Animations - Optimal Control
Download the animations from here.
Check out our other animations for modelling the nbody problem and finding slingshot trajectories.
Introduction
Here we have animations of the optimal paths found by our optimal control solutions. The thrust line in the animation is directed opposite the control, representing the direction fuel would be burned in order to generate the thrust required by the spacecraft for the optimal solution. All of these solutions are for a spacecraft navigating the solar system, which the Sun and Jupiter as primary bodies influencing the gravity.
180 thrust reversal
Interestingly, the control’s direction rotates 180 degrees as it passes by Jupiter to avoid getting caught by Jupiter’s gravitational field. We never explicitly engineered the cost functional to discourage the spacecraft from getting close to planets. Note the continued and varied fuel use throughout the flight.
Slingshot off the sun
Here, we note that since the target destination is far below where the no-thrust trajectory would carry the spacecraft, the control solution has the craft thrust strongly downward after passing by the sun, cutting off the thrust for the remainder of the flight. This is interesting, and it fits with our intuition that it is best to spend the beginning of the flight using fuel to maneuver the craft into the desired trajectory, and then to stop thrusting to conserve fuel until arriving at the destination. The thrust in the beginning to the left accelerates the craft towards the sun and the target destination on the other side. This also demonstrates the spacecraft using the sun’s gravity as a slingshot to get to the target past.
Continuous thrust
In this scenario, our destination is again far below where the no-thrust trajectory would take the spacecraft, so we have to thrust downward. But in this case, the dynamics of the system are such that a more continuous burn is needed through most of the flight. Notice how much thrust it has to use and how it slowly tapers off as time passes.
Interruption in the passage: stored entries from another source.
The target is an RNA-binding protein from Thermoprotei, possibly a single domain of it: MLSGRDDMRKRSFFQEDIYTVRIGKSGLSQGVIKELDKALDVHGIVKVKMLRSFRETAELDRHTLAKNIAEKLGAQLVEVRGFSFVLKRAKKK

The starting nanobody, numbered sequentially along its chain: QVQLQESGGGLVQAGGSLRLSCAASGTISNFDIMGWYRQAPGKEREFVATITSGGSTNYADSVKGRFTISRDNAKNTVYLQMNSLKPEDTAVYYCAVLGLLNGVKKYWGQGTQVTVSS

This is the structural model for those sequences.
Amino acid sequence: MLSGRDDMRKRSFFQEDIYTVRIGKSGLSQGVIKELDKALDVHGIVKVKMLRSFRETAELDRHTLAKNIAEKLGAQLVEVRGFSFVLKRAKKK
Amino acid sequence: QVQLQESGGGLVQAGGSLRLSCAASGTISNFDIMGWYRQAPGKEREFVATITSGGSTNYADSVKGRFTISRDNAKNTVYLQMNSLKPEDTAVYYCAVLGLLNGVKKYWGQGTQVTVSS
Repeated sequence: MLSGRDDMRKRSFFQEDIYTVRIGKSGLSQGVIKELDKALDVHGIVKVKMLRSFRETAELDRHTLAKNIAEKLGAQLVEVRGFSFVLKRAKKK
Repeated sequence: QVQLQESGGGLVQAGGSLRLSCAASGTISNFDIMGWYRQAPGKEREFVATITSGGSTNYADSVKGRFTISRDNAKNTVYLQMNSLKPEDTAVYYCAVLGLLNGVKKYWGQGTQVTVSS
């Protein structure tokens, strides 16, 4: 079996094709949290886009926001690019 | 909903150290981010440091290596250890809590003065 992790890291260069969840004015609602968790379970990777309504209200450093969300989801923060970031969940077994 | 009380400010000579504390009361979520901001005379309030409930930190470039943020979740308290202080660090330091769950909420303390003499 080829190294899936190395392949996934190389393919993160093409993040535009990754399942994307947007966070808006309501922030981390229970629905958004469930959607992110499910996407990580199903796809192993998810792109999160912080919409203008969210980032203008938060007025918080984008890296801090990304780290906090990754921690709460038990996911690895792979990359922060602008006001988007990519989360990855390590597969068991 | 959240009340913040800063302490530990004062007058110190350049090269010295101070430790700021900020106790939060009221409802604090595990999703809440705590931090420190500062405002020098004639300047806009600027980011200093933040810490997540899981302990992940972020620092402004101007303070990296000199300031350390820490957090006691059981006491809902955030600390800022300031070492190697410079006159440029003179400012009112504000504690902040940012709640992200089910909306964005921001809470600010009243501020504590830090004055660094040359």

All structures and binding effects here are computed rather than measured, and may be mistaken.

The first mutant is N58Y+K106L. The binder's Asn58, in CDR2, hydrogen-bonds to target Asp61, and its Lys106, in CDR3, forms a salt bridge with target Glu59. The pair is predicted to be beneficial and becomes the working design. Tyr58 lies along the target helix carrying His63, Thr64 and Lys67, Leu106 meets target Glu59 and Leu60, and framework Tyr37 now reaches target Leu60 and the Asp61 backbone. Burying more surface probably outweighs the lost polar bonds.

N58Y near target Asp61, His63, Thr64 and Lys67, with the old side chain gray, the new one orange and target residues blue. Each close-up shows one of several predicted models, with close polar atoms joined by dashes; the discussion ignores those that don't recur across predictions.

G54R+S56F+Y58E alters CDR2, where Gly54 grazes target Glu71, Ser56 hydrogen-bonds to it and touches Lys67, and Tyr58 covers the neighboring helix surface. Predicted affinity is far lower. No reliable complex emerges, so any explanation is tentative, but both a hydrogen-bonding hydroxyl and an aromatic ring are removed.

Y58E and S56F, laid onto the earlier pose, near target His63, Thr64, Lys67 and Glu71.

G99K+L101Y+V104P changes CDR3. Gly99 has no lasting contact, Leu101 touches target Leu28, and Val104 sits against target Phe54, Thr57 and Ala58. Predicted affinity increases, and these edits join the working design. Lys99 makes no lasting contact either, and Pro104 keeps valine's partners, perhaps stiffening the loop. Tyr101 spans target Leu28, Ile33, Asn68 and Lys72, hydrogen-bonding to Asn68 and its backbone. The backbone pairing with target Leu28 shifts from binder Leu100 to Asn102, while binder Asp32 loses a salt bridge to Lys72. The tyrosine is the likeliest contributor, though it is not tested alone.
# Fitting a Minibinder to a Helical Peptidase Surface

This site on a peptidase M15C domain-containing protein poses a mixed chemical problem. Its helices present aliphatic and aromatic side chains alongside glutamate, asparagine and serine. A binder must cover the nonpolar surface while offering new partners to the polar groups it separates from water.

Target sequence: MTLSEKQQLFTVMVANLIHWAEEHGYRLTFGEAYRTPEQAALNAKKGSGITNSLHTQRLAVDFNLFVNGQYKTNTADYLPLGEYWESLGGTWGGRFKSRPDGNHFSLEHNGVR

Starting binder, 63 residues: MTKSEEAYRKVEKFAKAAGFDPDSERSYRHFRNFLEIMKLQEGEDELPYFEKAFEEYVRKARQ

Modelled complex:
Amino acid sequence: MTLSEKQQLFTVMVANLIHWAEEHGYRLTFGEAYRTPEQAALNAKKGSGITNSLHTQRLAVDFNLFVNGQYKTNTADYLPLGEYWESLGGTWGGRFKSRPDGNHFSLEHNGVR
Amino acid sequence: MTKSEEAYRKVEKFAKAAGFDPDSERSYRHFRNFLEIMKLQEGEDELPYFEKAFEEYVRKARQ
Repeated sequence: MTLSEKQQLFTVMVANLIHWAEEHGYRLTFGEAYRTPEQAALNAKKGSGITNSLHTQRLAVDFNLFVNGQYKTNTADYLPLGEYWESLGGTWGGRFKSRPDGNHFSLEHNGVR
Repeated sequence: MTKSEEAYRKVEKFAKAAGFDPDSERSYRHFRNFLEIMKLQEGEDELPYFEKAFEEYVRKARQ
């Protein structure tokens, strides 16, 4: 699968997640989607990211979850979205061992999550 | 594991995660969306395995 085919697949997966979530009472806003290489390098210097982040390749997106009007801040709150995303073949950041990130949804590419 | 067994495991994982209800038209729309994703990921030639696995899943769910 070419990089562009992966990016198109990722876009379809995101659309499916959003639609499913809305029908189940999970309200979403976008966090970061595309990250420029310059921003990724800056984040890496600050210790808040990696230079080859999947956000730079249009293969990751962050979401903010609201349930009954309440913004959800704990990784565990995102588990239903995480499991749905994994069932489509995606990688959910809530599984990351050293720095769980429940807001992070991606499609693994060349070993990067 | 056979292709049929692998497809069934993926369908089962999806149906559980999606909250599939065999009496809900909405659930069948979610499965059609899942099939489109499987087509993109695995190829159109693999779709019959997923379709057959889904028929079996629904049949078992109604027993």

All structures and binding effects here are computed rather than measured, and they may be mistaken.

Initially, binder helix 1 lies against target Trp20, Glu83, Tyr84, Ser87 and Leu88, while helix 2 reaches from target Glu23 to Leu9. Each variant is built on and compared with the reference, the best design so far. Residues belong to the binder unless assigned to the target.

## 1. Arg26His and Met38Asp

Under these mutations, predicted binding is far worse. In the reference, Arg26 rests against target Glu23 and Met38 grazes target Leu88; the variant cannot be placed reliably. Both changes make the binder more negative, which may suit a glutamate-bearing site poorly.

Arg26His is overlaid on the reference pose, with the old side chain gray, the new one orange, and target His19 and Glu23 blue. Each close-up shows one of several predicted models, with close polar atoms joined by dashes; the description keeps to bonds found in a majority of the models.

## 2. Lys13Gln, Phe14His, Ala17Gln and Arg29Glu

It is interesting to compare this to the slingshot maneuvers above and below where after the slingshot is complete the spacecraft requires very little thrust and adjustment to its trajectory.
Slingshot off of Jupiter
Interestingly, we see that the majority of the thrust for this flight takes place at the very beginning, and cuts off as soon as the slingshot maneuver is complete. This matches well with our intuition that it is best to thrust hard through the slingshot maneuver while close to the planet, and then to allow the craft to continue without thrust towards the destination for the remainder of the flight. Similarly to the slingshot depicted in the second animation, all of the maneuvering to put the craft onto a trajectory leading to the destination takes place at the very beginning of the flight. We also emphasize how fast the thrust cuts off after the slingshot is completed in this example. It is pretty amazing that our model achieved this using only soft constraints on the control.